WHAT YOU SHOULD DO:
Return the lines below exactly, please, from the one containing "Trial 12 applies" through the last one, both included, and leave out any pictures.

INFORMATION PROVIDED:
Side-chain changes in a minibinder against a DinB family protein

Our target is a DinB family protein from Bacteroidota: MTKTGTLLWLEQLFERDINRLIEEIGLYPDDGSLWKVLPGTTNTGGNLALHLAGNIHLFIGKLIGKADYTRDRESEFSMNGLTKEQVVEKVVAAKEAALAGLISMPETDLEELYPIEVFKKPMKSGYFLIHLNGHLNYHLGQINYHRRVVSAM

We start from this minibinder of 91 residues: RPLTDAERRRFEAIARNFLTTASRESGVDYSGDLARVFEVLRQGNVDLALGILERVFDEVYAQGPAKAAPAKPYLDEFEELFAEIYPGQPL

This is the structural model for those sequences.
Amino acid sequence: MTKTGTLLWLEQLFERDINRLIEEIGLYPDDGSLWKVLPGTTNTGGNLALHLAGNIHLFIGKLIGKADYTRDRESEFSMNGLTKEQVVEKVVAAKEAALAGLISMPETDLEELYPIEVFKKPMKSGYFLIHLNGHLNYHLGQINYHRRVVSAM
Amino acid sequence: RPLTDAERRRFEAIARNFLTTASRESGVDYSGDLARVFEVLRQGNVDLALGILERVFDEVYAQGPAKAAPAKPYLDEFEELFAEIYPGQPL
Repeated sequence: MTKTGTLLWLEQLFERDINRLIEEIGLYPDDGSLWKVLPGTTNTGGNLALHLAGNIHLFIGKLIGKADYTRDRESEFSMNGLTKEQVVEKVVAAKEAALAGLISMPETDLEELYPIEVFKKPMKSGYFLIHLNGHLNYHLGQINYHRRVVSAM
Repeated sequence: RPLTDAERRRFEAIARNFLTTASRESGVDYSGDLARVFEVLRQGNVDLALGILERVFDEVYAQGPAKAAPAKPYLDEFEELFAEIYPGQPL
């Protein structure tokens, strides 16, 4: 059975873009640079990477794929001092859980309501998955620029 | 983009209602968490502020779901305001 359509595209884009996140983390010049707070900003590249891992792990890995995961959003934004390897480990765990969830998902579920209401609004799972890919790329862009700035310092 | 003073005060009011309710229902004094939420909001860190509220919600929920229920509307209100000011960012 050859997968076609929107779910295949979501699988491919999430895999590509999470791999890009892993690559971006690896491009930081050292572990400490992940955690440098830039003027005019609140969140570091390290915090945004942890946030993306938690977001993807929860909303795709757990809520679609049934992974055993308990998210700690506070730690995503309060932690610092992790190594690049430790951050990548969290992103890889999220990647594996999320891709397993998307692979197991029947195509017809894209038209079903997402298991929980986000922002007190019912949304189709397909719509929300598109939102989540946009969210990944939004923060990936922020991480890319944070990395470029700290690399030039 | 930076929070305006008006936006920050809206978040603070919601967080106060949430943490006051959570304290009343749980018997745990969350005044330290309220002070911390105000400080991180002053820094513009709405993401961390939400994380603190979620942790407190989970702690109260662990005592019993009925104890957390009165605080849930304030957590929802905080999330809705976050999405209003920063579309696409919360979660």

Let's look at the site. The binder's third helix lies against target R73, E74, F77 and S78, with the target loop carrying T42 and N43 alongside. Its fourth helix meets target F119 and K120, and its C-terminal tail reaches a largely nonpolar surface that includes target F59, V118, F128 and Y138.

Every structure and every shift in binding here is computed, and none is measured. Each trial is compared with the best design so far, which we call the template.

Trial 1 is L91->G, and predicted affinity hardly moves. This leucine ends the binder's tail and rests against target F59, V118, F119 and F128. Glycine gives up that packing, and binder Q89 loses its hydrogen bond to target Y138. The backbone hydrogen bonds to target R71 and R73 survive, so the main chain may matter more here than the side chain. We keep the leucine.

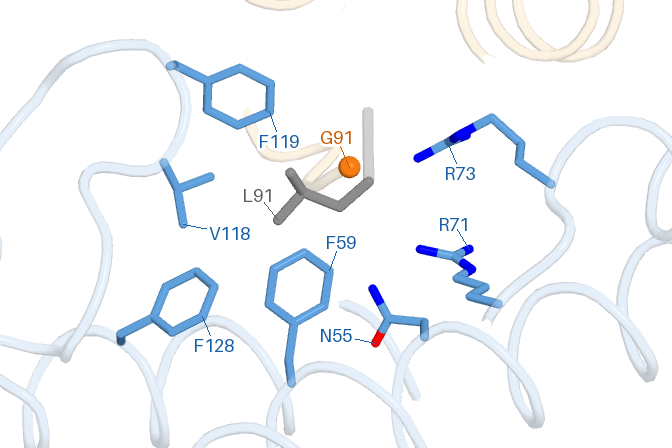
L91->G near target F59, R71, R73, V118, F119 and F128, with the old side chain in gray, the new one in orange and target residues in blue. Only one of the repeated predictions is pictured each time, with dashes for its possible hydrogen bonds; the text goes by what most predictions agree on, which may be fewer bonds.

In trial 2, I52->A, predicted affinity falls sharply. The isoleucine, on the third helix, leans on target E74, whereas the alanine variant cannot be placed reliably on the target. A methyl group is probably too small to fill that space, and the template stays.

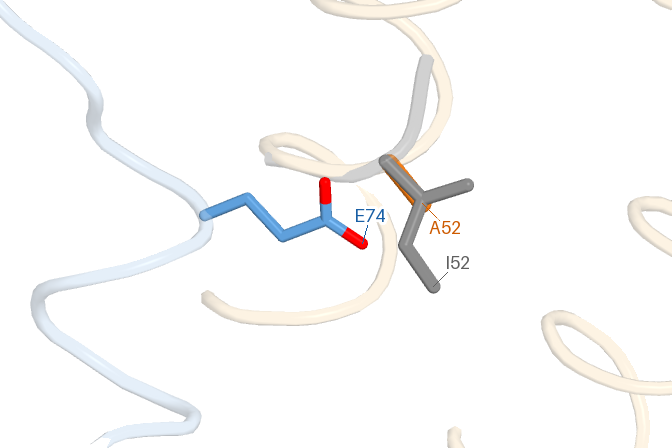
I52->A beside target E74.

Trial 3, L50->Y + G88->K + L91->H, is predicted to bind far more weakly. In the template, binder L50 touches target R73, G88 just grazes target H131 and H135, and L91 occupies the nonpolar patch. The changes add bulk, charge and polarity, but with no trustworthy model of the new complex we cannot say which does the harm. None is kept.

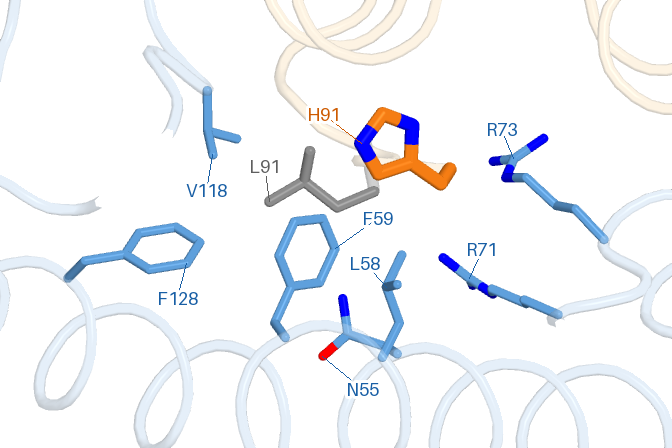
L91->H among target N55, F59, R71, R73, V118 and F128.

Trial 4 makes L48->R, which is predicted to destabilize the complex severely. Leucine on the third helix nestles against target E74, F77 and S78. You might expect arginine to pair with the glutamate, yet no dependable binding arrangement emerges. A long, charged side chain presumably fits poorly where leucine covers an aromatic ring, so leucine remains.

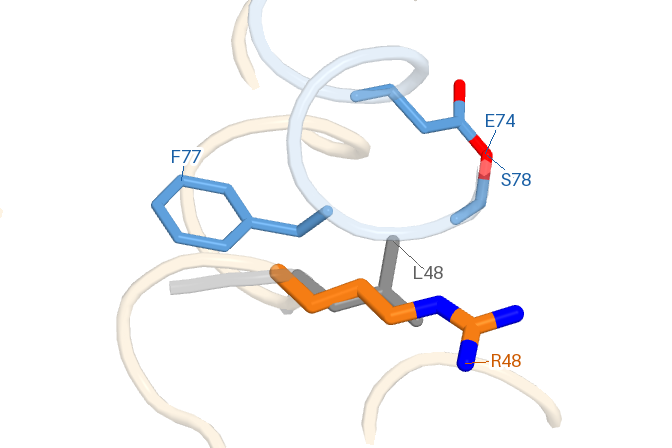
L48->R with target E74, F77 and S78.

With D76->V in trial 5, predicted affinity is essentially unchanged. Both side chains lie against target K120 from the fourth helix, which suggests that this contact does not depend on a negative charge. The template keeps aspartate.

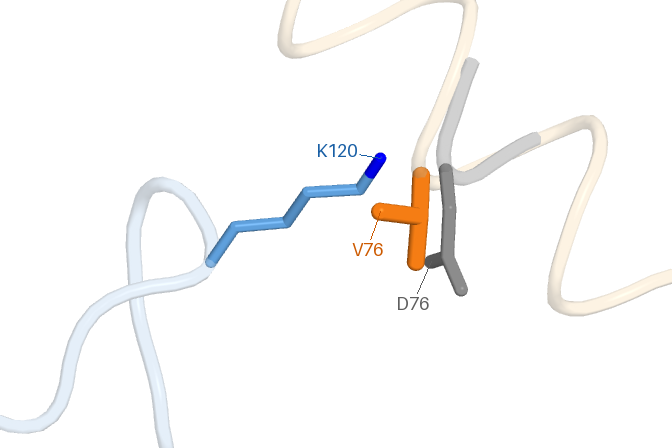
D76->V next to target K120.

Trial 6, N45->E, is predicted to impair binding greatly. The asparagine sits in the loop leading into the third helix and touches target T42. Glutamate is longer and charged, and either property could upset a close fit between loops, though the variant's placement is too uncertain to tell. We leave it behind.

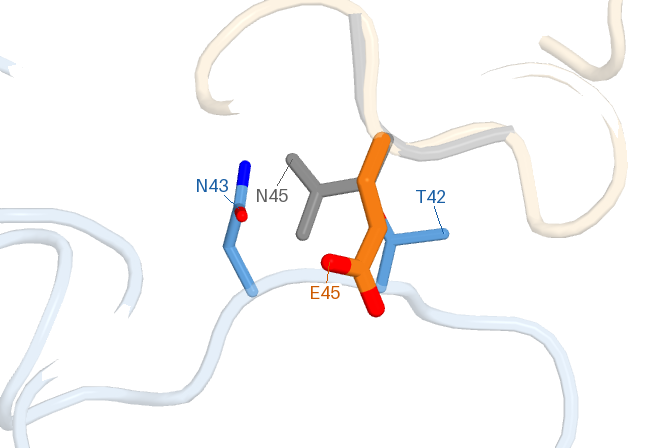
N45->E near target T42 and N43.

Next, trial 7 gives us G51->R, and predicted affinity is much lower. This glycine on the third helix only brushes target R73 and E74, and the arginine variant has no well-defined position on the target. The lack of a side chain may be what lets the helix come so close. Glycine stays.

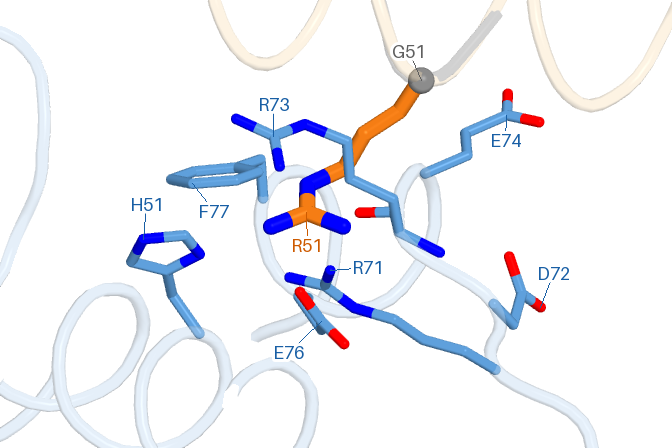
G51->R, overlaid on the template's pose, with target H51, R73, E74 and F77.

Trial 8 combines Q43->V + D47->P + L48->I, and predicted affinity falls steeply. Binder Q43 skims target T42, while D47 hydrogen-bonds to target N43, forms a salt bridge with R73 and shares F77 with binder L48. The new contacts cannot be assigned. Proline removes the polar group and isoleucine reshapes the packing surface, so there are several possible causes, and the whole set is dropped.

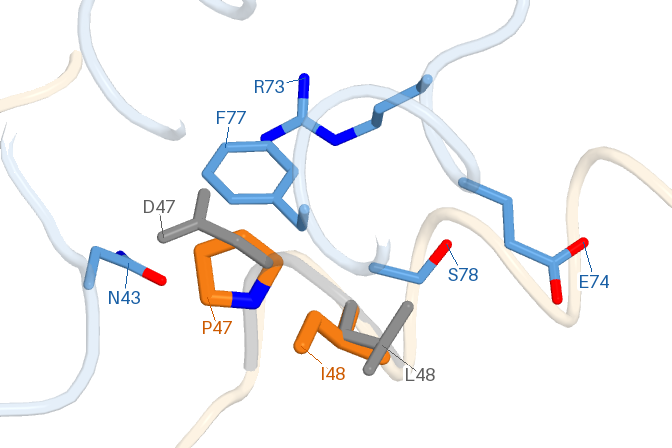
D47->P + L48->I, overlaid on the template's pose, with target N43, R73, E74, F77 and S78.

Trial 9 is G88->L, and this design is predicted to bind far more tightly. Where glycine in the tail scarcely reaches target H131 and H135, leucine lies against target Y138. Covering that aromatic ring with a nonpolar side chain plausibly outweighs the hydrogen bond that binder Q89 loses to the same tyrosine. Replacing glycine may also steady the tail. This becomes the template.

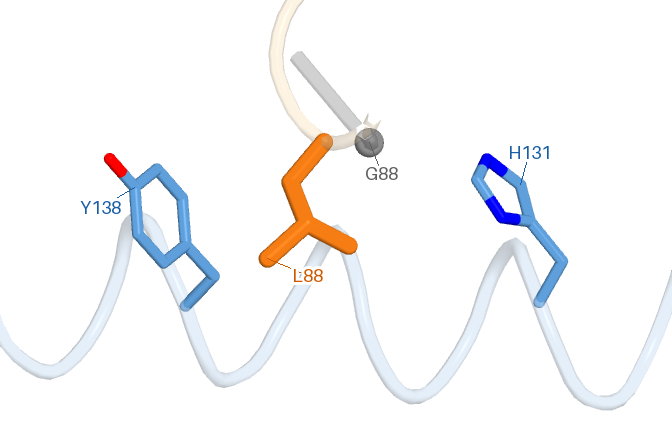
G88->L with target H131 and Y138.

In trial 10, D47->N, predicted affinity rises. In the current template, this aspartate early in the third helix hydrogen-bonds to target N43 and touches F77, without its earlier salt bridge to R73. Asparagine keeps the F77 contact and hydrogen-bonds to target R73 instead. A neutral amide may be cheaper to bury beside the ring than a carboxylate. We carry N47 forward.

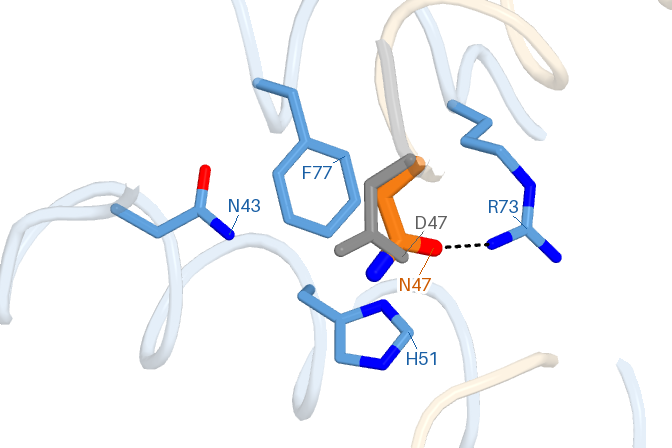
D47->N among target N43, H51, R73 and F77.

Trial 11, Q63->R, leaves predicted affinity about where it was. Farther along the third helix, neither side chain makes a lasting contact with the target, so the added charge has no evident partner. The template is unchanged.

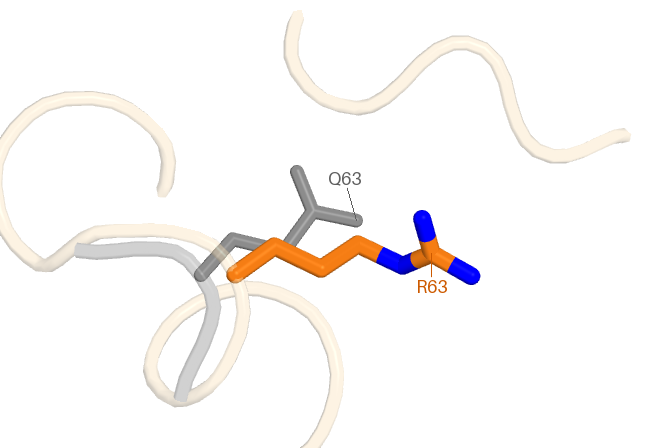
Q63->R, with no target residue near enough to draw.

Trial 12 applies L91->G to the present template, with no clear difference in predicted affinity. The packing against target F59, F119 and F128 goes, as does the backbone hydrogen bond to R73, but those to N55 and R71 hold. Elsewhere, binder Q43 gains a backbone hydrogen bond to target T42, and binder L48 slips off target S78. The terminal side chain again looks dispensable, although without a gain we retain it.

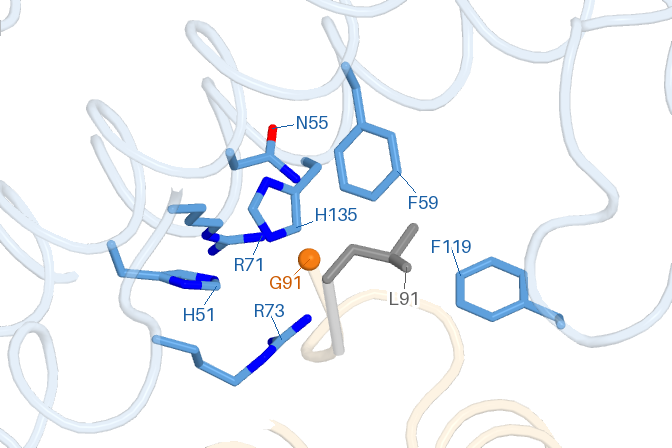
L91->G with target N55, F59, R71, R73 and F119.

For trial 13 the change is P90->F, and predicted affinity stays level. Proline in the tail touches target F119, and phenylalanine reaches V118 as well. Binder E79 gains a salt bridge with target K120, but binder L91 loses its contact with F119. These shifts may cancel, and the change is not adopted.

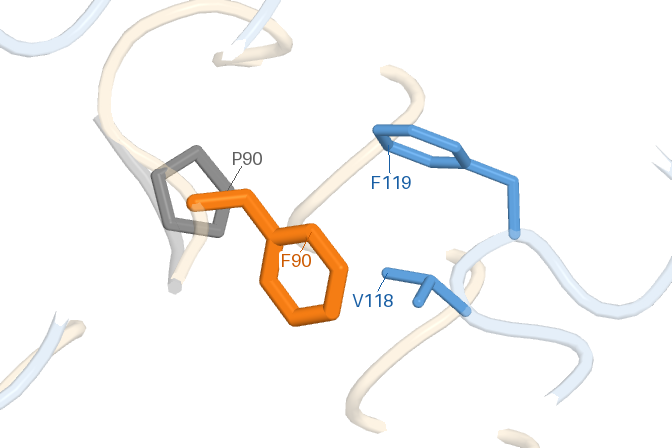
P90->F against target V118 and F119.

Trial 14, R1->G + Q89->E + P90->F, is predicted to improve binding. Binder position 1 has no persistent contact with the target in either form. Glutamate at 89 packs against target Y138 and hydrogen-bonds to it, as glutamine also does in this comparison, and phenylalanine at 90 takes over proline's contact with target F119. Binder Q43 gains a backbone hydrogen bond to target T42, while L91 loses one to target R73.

WRITTEN REPLY:
Trial 12 applies L91->G to the present template, with no clear difference in predicted affinity. The packing against target F59, F119 and F128 goes, as does the backbone hydrogen bond to R73, but those to N55 and R71 hold. Elsewhere, binder Q43 gains a backbone hydrogen bond to target T42, and binder L48 slips off target S78. The terminal side chain again looks dispensable, although without a gain we retain it.

L91->G with target N55, F59, R71, R73 and F119.

For trial 13 the change is P90->F, and predicted affinity stays level. Proline in the tail touches target F119, and phenylalanine reaches V118 as well. Binder E79 gains a salt bridge with target K120, but binder L91 loses its contact with F119. These shifts may cancel, and the change is not adopted.

P90->F against target V118 and F119.

Trial 14, R1->G + Q89->E + P90->F, is predicted to improve binding. Binder position 1 has no persistent contact with the target in either form. Glutamate at 89 packs against target Y138 and hydrogen-bonds to it, as glutamine also does in this comparison, and phenylalanine at 90 takes over proline's contact with target F119. Binder Q43 gains a backbone hydrogen bond to target T42, while L91 loses one to target R73.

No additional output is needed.